• **About this task**: In the copy, include every entry exactly but none of the images.

Records from a collection
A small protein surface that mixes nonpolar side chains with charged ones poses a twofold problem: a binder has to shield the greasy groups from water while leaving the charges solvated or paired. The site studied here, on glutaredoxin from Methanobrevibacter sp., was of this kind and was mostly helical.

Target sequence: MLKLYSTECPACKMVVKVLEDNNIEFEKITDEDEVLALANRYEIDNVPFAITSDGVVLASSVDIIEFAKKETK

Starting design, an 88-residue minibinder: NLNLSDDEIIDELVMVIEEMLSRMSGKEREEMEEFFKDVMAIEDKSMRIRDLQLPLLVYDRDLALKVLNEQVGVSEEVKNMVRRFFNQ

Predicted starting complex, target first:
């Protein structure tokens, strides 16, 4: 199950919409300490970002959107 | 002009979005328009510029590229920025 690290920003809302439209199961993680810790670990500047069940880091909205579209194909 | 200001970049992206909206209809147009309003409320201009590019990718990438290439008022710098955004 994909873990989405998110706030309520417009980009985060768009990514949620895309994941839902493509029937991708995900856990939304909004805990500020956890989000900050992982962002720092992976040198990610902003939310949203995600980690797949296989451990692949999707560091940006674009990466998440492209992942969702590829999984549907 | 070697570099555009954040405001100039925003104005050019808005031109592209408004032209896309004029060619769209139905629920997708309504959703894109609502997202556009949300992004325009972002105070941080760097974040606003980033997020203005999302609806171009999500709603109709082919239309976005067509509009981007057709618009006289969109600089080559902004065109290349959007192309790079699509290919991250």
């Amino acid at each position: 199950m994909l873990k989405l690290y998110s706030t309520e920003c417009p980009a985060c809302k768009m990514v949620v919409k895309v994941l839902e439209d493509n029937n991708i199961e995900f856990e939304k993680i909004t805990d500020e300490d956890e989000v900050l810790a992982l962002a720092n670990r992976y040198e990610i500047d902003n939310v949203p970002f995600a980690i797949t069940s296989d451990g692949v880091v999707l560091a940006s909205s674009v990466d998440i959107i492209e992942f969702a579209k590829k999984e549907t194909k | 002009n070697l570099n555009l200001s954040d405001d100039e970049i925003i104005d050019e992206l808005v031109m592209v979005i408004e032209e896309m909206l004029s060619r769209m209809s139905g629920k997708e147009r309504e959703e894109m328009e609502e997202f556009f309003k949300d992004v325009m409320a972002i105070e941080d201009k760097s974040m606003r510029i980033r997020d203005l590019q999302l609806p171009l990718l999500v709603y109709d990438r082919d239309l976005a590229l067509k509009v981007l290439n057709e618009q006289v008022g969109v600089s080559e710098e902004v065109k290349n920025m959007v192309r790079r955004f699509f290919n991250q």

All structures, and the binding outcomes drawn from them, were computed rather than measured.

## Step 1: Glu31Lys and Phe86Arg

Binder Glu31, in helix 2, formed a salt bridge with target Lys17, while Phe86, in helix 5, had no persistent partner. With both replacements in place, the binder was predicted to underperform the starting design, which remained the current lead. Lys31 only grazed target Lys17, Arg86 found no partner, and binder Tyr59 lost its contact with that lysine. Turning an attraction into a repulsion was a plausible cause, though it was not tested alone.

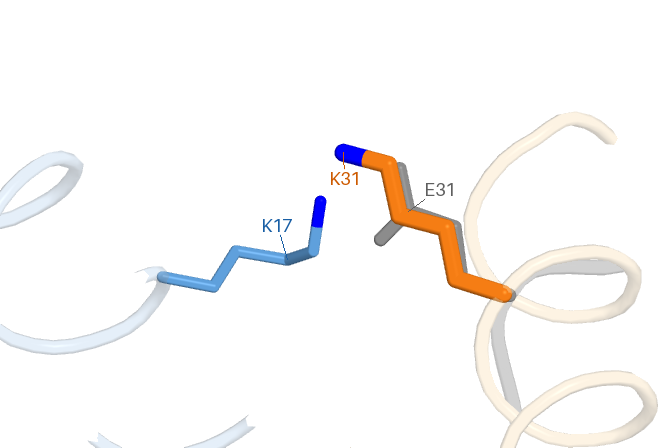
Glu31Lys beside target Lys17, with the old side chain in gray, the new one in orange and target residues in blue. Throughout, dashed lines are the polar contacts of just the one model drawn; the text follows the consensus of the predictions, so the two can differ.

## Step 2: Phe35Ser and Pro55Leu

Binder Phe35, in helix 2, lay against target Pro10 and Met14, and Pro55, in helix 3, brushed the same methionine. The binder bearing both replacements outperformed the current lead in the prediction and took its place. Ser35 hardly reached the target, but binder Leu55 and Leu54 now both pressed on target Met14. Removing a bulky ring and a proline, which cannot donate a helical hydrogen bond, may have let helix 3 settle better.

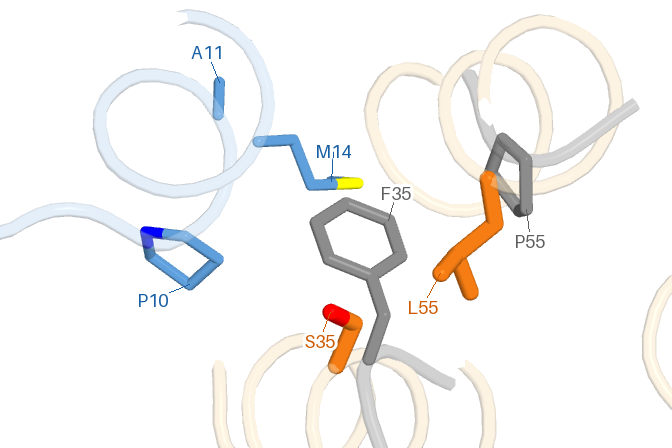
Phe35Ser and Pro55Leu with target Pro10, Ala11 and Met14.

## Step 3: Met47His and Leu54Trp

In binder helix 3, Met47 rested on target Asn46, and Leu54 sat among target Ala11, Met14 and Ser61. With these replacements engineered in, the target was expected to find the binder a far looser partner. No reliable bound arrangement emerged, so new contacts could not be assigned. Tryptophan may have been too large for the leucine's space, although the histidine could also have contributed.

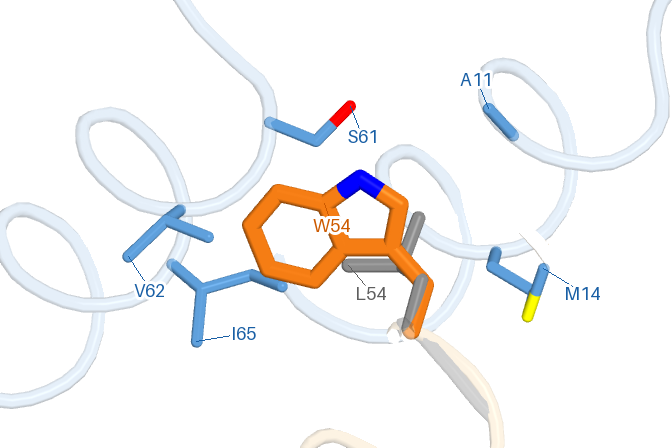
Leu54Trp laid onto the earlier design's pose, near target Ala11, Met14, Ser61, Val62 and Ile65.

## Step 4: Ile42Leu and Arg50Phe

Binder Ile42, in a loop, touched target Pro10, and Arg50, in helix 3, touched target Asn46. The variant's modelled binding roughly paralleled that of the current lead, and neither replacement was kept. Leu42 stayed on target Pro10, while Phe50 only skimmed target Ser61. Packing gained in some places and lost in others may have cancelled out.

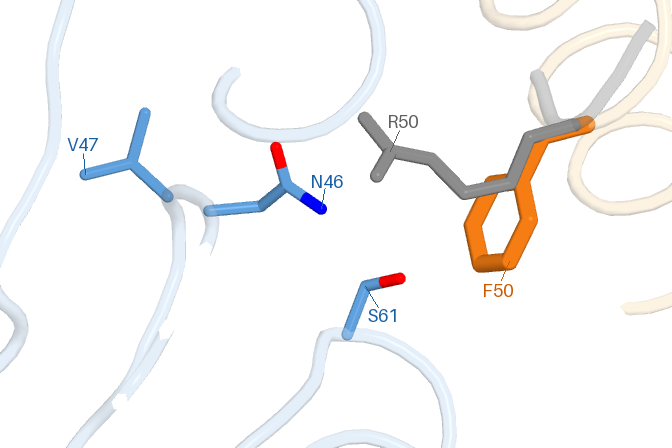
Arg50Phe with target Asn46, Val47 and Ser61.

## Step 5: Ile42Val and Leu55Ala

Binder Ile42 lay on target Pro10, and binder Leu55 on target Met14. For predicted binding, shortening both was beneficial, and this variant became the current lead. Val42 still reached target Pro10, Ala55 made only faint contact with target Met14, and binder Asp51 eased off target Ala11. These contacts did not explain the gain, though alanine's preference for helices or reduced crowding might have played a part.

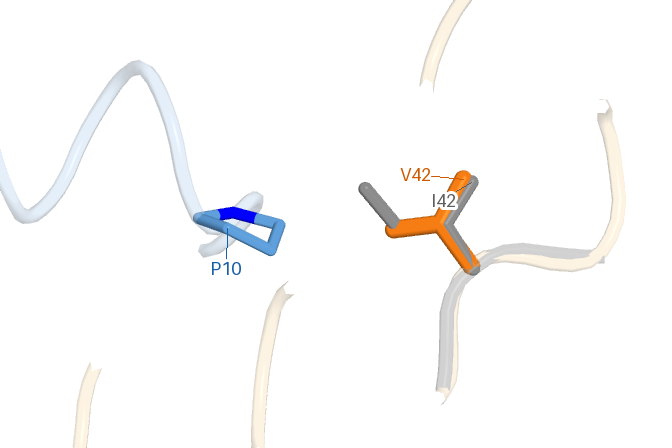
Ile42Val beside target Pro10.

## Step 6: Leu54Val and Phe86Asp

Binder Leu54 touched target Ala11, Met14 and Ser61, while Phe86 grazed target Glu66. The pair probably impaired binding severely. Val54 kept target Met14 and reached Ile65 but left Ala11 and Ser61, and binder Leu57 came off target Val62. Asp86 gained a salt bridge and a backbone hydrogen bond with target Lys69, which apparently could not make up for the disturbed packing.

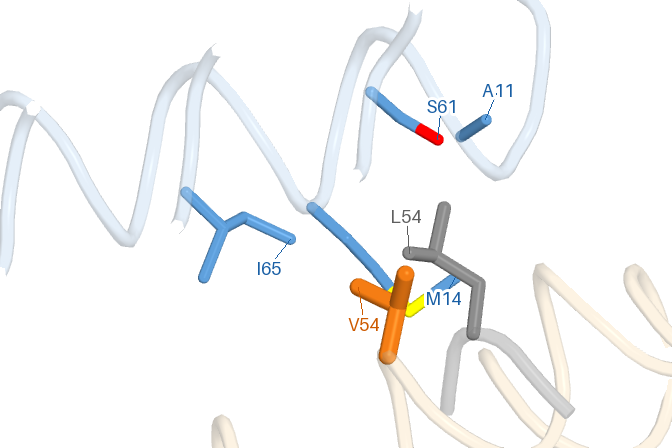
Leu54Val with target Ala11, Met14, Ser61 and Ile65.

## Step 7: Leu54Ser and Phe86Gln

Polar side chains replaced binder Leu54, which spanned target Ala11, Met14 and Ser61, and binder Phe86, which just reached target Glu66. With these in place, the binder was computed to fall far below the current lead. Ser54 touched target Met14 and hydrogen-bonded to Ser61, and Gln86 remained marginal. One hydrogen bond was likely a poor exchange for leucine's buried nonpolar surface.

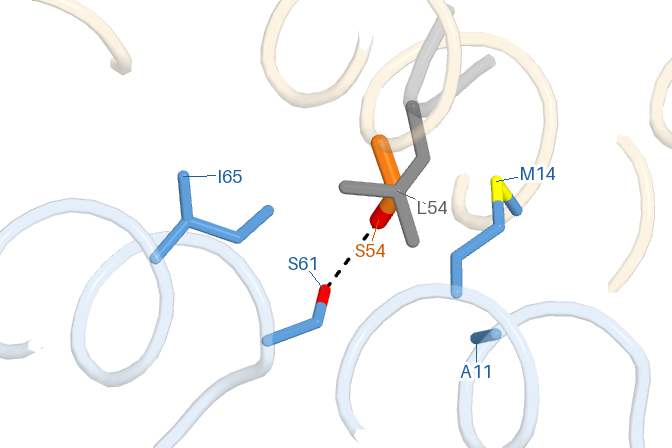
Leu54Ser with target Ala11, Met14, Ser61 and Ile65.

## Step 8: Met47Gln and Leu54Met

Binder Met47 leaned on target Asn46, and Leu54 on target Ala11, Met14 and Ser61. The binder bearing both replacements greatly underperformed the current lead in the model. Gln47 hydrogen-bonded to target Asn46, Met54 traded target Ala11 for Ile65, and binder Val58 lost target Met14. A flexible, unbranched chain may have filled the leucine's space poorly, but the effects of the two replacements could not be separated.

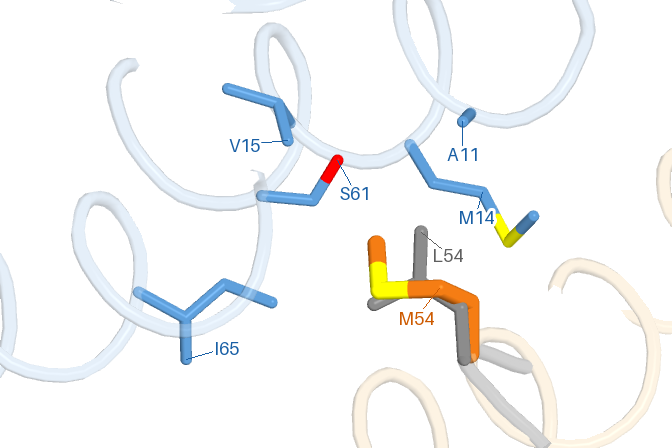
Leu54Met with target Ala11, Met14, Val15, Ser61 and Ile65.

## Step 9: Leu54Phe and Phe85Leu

• **Exercise result**:
A small protein surface that mixes nonpolar side chains with charged ones poses a twofold problem: a binder has to shield the greasy groups from water while leaving the charges solvated or paired. The site studied here, on glutaredoxin from Methanobrevibacter sp., was of this kind and was mostly helical.

Target sequence: MLKLYSTECPACKMVVKVLEDNNIEFEKITDEDEVLALANRYEIDNVPFAITSDGVVLASSVDIIEFAKKETK

Starting design, an 88-residue minibinder: NLNLSDDEIIDELVMVIEEMLSRMSGKEREEMEEFFKDVMAIEDKSMRIRDLQLPLLVYDRDLALKVLNEQVGVSEEVKNMVRRFFNQ

Predicted starting complex, target first:
């Protein structure tokens, strides 16, 4: 199950919409300490970002959107 | 002009979005328009510029590229920025 690290920003809302439209199961993680810790670990500047069940880091909205579209194909 | 200001970049992206909206209809147009309003409320201009590019990718990438290439008022710098955004 994909873990989405998110706030309520417009980009985060768009990514949620895309994941839902493509029937991708995900856990939304909004805990500020956890989000900050992982962002720092992976040198990610902003939310949203995600980690797949296989451990692949999707560091940006674009990466998440492209992942969702590829999984549907 | 070697570099555009954040405001100039925003104005050019808005031109592209408004032209896309004029060619769209139905629920997708309504959703894109609502997202556009949300992004325009972002105070941080760097974040606003980033997020203005999302609806171009999500709603109709082919239309976005067509509009981007057709618009006289969109600089080559902004065109290349959007192309790079699509290919991250």
């Amino acid at each position: 199950m994909l873990k989405l690290y998110s706030t309520e920003c417009p980009a985060c809302k768009m990514v949620v919409k895309v994941l839902e439209d493509n029937n991708i199961e995900f856990e939304k993680i909004t805990d500020e300490d956890e989000v900050l810790a992982l962002a720092n670990r992976y040198e990610i500047d902003n939310v949203p970002f995600a980690i797949t069940s296989d451990g692949v880091v999707l560091a940006s909205s674009v990466d998440i959107i492209e992942f969702a579209k590829k999984e549907t194909k | 002009n070697l570099n555009l200001s954040d405001d100039e970049i925003i104005d050019e992206l808005v031109m592209v979005i408004e032209e896309m909206l004029s060619r769209m209809s139905g629920k997708e147009r309504e959703e894109m328009e609502e997202f556009f309003k949300d992004v325009m409320a972002i105070e941080d201009k760097s974040m606003r510029i980033r997020d203005l590019q999302l609806p171009l990718l999500v709603y109709d990438r082919d239309l976005a590229l067509k509009v981007l290439n057709e618009q006289v008022g969109v600089s080559e710098e902004v065109k290349n920025m959007v192309r790079r955004f699509f290919n991250q």

All structures, and the binding outcomes drawn from them, were computed rather than measured.

## Step 1: Glu31Lys and Phe86Arg

Binder Glu31, in helix 2, formed a salt bridge with target Lys17, while Phe86, in helix 5, had no persistent partner. With both replacements in place, the binder was predicted to underperform the starting design, which remained the current lead. Lys31 only grazed target Lys17, Arg86 found no partner, and binder Tyr59 lost its contact with that lysine. Turning an attraction into a repulsion was a plausible cause, though it was not tested alone.

Glu31Lys beside target Lys17, with the old side chain in gray, the new one in orange and target residues in blue. Throughout, dashed lines are the polar contacts of just the one model drawn; the text follows the consensus of the predictions, so the two can differ.

## Step 2: Phe35Ser and Pro55Leu

Binder Phe35, in helix 2, lay against target Pro10 and Met14, and Pro55, in helix 3, brushed the same methionine. The binder bearing both replacements outperformed the current lead in the prediction and took its place. Ser35 hardly reached the target, but binder Leu55 and Leu54 now both pressed on target Met14. Removing a bulky ring and a proline, which cannot donate a helical hydrogen bond, may have let helix 3 settle better.

Phe35Ser and Pro55Leu with target Pro10, Ala11 and Met14.

## Step 3: Met47His and Leu54Trp

In binder helix 3, Met47 rested on target Asn46, and Leu54 sat among target Ala11, Met14 and Ser61. With these replacements engineered in, the target was expected to find the binder a far looser partner. No reliable bound arrangement emerged, so new contacts could not be assigned. Tryptophan may have been too large for the leucine's space, although the histidine could also have contributed.

Leu54Trp laid onto the earlier design's pose, near target Ala11, Met14, Ser61, Val62 and Ile65.

## Step 4: Ile42Leu and Arg50Phe

Binder Ile42, in a loop, touched target Pro10, and Arg50, in helix 3, touched target Asn46. The variant's modelled binding roughly paralleled that of the current lead, and neither replacement was kept. Leu42 stayed on target Pro10, while Phe50 only skimmed target Ser61. Packing gained in some places and lost in others may have cancelled out.

Arg50Phe with target Asn46, Val47 and Ser61.

## Step 5: Ile42Val and Leu55Ala

Binder Ile42 lay on target Pro10, and binder Leu55 on target Met14. For predicted binding, shortening both was beneficial, and this variant became the current lead. Val42 still reached target Pro10, Ala55 made only faint contact with target Met14, and binder Asp51 eased off target Ala11. These contacts did not explain the gain, though alanine's preference for helices or reduced crowding might have played a part.

Ile42Val beside target Pro10.

## Step 6: Leu54Val and Phe86Asp

Binder Leu54 touched target Ala11, Met14 and Ser61, while Phe86 grazed target Glu66. The pair probably impaired binding severely. Val54 kept target Met14 and reached Ile65 but left Ala11 and Ser61, and binder Leu57 came off target Val62. Asp86 gained a salt bridge and a backbone hydrogen bond with target Lys69, which apparently could not make up for the disturbed packing.

Leu54Val with target Ala11, Met14, Ser61 and Ile65.

## Step 7: Leu54Ser and Phe86Gln

Polar side chains replaced binder Leu54, which spanned target Ala11, Met14 and Ser61, and binder Phe86, which just reached target Glu66. With these in place, the binder was computed to fall far below the current lead. Ser54 touched target Met14 and hydrogen-bonded to Ser61, and Gln86 remained marginal. One hydrogen bond was likely a poor exchange for leucine's buried nonpolar surface.

Leu54Ser with target Ala11, Met14, Ser61 and Ile65.

## Step 8: Met47Gln and Leu54Met

Binder Met47 leaned on target Asn46, and Leu54 on target Ala11, Met14 and Ser61. The binder bearing both replacements greatly underperformed the current lead in the model. Gln47 hydrogen-bonded to target Asn46, Met54 traded target Ala11 for Ile65, and binder Val58 lost target Met14. A flexible, unbranched chain may have filled the leucine's space poorly, but the effects of the two replacements could not be separated.

Leu54Met with target Ala11, Met14, Val15, Ser61 and Ile65.

## Step 9: Leu54Phe and Phe85Leu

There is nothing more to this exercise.